Enfin ce début de dissolution des liens collectifs et du sentiment d’appartenance de classe est allé de pair avec le démantèlement des concentrations industrielles (mines, textile, métallurgie, sidérurgie) et le développement de l’habitat individuel (tous propriétaires !) et les débuts du cloisonnement par les médias (diffusion de la télévision, chaîne unique, dès les années 50).

Droitisation par le haut (partis politiques, médias, votes), maintien d’une volonté d’égalité et de justice par les citoyens ?

Nulle contradiction.

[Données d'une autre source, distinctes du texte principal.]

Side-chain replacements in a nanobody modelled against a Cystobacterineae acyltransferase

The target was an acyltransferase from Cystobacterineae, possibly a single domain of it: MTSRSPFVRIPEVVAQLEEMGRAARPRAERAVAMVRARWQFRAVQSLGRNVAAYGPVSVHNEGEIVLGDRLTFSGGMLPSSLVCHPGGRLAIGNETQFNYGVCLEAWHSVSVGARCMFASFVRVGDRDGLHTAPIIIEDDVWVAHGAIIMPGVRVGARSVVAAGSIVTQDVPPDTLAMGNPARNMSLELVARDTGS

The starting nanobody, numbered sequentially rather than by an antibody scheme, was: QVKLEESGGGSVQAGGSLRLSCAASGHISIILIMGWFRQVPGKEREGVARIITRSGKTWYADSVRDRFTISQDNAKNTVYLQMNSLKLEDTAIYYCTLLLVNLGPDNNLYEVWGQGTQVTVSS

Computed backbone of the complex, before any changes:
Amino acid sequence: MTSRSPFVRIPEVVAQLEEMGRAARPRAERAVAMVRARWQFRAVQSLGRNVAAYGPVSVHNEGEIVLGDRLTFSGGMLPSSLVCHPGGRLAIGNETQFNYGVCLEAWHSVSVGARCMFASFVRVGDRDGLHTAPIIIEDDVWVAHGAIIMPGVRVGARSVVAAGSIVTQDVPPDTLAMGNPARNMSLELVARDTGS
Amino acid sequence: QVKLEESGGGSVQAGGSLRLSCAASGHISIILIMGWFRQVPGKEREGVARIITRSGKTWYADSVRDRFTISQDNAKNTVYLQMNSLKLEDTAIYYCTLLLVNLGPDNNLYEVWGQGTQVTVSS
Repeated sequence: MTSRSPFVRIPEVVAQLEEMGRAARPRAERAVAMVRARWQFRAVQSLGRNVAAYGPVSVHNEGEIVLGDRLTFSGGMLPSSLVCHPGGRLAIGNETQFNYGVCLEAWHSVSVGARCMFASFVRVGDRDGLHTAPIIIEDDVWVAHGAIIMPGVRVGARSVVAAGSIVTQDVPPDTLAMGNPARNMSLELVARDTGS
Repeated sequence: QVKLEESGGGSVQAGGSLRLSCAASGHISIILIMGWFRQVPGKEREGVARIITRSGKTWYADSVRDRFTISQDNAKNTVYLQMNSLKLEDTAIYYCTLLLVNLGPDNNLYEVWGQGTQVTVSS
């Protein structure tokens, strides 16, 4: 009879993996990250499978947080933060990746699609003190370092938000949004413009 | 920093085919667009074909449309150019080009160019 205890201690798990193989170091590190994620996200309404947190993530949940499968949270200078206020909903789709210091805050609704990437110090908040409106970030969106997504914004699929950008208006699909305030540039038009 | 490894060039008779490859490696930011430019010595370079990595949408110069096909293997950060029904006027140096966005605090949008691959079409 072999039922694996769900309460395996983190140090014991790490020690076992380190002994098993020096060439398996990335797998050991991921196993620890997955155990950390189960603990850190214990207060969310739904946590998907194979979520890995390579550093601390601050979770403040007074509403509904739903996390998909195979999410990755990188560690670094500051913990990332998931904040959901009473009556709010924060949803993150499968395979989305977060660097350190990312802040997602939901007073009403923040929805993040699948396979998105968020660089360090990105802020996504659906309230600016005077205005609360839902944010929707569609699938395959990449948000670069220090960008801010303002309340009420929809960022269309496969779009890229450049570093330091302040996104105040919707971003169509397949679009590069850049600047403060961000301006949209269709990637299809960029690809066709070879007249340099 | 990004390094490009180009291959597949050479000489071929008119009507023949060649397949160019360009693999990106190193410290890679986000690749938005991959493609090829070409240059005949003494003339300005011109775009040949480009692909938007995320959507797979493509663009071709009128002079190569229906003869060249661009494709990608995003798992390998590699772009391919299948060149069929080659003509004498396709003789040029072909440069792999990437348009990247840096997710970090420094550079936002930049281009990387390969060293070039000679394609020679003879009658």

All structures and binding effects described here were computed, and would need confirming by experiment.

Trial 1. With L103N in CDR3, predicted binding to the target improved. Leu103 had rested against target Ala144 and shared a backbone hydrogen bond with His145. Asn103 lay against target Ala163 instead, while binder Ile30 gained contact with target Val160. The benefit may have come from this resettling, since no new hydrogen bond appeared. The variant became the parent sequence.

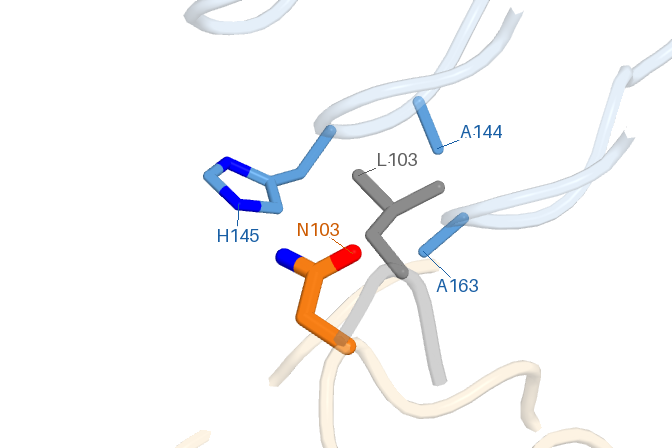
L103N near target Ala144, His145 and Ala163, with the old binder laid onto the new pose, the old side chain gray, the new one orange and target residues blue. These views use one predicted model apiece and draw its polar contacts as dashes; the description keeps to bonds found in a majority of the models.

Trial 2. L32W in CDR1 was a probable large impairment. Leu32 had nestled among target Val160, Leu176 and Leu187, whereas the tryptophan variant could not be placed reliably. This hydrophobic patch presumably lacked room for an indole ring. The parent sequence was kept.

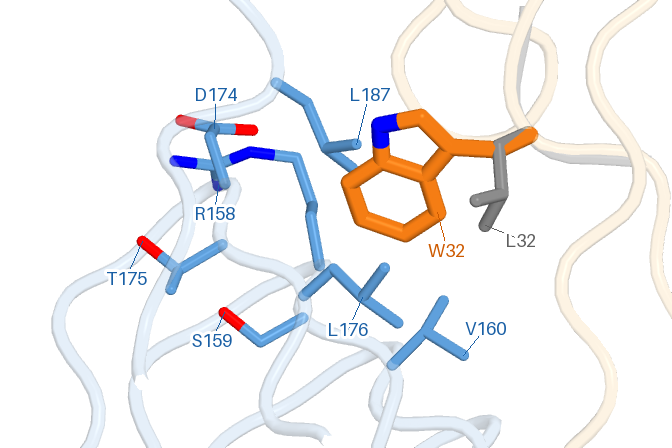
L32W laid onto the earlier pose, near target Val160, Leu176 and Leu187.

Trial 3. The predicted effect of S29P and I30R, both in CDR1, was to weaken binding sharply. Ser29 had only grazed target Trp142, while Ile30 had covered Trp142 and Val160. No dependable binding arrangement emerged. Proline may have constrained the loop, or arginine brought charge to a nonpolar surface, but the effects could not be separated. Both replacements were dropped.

Le grand retournement sus-évoqué a cumulé désarmement des travailleurs (horaires et salaires individualisés, évaluations individuelles déconnectées des grilles de conventions collectives et soumises à l’arbitraire patronal annuellement renouvelé, recul de l’âge de la retraite, destruction progressive des institutions représentatives du personnel, de la médecine du travail, de l’inspection du travail, des prud’hommes) et armement des employeurs (licenciements sans risques juridiques et financiers, impunité quasi-totale sur le non-respect de ce qu’il reste de droit du travail).

Dans ce contexte, après avoir compensé la diminution de la durée du temps de travail par son intensification, les employeurs sont passés à l’augmentation de la durée du travail (sur la semaine, dans l’année – forfait jours, sur la vie entière) en maintenant l’intensification.

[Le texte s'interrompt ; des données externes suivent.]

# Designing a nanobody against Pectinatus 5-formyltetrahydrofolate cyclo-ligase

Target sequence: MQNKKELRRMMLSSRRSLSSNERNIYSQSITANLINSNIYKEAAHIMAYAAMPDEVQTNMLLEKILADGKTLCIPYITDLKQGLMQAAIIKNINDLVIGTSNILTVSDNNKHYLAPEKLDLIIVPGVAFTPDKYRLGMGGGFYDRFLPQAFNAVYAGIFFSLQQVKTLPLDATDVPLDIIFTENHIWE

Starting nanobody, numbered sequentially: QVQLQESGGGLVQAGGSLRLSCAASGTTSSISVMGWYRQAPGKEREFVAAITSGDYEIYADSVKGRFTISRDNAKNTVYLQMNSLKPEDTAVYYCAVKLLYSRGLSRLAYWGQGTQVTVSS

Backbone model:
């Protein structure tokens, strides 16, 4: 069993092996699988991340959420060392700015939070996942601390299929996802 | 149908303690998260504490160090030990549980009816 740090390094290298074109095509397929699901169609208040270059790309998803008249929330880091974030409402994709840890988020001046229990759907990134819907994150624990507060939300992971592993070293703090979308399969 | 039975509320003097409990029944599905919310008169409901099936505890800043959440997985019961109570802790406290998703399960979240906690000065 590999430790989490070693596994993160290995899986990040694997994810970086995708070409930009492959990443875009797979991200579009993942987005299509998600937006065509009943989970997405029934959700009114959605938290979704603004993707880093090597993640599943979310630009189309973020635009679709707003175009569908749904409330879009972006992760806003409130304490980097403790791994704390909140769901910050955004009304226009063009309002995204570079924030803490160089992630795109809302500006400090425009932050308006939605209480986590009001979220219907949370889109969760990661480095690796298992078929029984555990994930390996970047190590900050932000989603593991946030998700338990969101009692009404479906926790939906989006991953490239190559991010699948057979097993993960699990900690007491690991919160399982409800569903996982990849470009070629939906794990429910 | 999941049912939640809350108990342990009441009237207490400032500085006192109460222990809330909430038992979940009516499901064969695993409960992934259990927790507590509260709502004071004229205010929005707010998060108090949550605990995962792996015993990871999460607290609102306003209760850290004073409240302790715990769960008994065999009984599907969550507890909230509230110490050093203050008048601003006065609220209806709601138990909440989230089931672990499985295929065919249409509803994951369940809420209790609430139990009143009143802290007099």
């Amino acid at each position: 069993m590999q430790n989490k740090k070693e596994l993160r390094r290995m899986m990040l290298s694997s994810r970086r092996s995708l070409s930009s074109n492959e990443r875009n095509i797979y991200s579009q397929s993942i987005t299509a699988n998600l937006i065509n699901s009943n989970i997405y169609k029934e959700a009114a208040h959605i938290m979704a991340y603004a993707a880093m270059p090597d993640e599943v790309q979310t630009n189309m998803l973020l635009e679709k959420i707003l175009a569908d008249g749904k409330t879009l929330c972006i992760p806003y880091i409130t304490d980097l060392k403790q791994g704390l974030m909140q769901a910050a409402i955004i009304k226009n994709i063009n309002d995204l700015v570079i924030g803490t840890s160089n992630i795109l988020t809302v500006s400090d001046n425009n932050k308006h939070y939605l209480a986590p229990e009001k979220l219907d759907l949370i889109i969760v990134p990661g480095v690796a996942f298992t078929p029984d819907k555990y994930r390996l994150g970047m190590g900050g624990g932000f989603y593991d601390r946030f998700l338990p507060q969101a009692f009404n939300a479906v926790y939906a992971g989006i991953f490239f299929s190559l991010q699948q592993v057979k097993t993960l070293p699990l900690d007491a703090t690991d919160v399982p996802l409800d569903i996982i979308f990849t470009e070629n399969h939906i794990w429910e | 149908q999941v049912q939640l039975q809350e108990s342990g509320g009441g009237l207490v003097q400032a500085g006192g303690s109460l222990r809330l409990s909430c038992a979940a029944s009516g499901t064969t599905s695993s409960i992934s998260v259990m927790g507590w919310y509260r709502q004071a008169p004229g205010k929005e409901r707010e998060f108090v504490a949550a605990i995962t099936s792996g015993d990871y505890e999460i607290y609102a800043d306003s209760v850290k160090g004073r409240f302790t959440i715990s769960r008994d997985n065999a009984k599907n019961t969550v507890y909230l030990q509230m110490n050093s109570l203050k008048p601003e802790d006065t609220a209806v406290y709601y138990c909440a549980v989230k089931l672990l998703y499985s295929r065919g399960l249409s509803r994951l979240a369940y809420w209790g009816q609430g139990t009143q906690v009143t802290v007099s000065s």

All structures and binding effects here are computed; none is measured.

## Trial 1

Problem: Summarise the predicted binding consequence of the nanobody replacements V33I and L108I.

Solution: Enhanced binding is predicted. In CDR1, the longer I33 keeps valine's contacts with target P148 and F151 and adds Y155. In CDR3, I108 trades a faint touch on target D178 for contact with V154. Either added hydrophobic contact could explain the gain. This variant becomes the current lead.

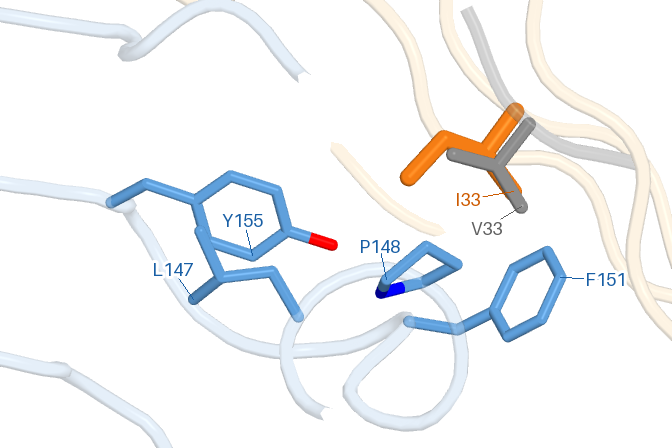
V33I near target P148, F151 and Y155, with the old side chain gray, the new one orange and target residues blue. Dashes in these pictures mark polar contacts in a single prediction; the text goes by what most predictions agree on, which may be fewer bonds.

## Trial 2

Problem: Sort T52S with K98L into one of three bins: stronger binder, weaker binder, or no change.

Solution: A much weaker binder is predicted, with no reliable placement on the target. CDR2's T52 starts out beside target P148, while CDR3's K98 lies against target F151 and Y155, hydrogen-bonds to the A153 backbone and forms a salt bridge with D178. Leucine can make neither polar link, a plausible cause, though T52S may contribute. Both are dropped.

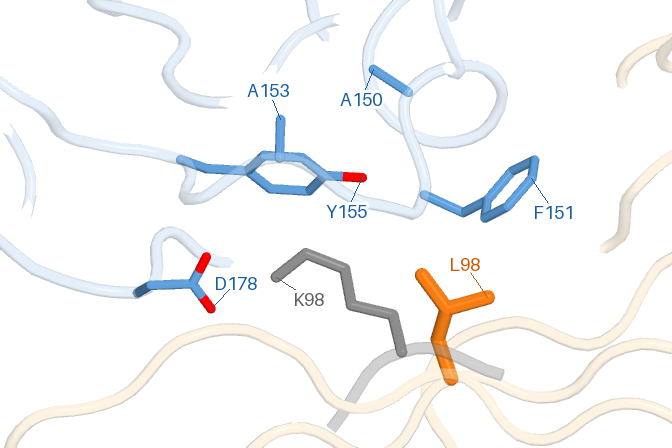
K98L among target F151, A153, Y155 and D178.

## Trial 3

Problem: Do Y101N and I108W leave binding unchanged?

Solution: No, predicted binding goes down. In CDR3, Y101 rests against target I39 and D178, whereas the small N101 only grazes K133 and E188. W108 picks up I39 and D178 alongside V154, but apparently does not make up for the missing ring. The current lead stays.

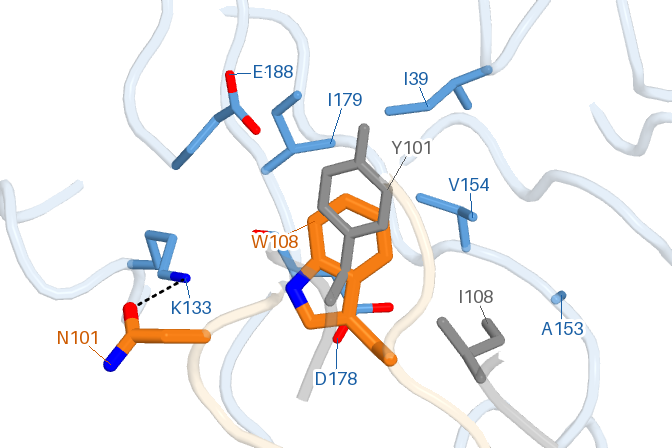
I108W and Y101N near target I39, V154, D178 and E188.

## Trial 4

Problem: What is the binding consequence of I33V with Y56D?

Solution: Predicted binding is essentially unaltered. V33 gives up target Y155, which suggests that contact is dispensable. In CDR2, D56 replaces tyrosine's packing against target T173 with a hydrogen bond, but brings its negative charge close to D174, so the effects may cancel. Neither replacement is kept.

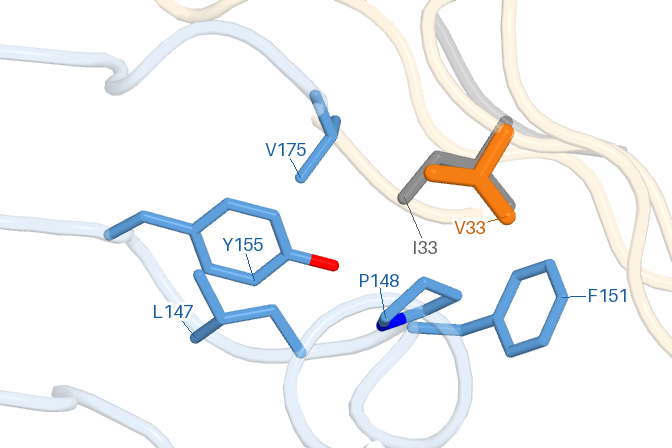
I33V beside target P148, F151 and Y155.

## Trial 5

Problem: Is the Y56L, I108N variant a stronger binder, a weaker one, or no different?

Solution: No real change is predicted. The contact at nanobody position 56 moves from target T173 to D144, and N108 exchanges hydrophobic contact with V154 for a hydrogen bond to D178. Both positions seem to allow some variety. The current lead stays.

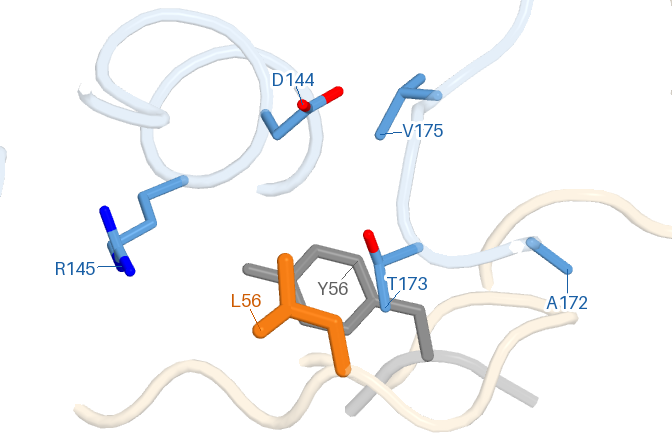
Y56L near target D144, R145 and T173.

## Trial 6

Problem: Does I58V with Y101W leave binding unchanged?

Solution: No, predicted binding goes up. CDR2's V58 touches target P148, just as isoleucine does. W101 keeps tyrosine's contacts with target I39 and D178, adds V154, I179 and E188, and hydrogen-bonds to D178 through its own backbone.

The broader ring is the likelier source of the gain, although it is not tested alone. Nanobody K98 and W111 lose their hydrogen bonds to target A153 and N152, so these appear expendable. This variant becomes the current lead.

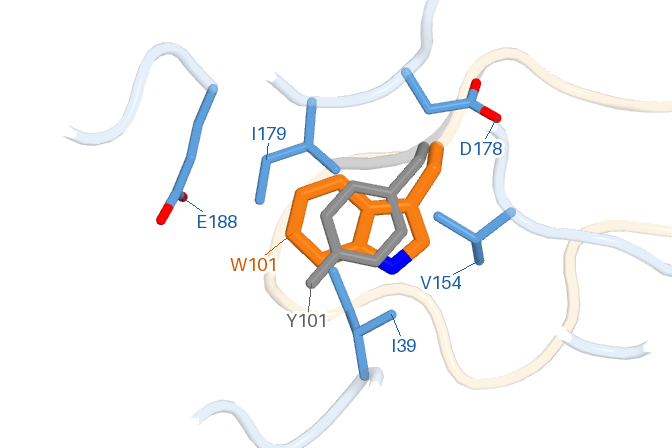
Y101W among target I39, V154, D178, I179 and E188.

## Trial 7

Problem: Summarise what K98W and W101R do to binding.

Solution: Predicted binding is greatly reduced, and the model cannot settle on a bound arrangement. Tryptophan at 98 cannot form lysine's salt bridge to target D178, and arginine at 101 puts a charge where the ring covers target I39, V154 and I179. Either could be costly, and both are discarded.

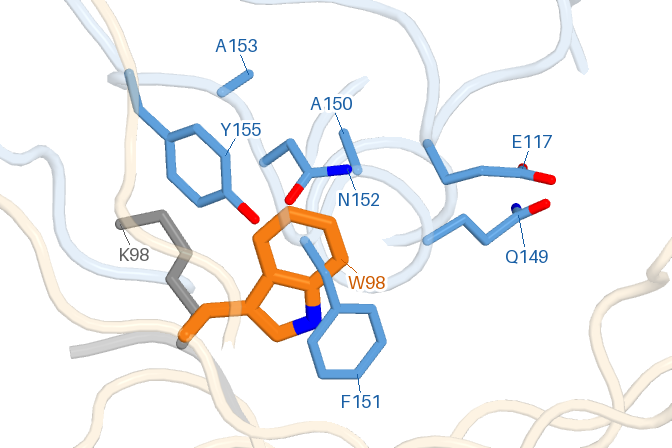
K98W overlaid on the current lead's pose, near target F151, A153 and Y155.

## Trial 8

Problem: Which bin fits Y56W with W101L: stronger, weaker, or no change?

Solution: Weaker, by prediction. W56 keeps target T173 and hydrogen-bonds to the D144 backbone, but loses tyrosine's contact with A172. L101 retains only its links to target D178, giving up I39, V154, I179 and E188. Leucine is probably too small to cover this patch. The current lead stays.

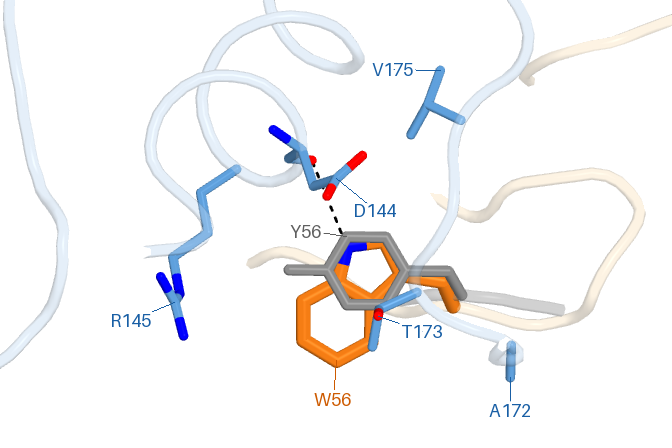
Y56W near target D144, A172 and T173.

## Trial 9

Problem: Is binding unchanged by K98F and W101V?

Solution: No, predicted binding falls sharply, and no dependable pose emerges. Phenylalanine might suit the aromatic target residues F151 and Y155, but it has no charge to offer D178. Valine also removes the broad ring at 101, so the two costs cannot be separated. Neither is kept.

Alors pour prévenir les explosions sociales inévitables, les capitalistes invitent désormais partout les fascistes à table, manière de s’assurer la violence qu’ils estimeront nécessaire, et de détourner la colère vers des boucs-émissaires : les juifs hier, les musulmans aujourd’hui, et toujours les étrangers, les « assistés » et autres « profiteurs » de tout poil.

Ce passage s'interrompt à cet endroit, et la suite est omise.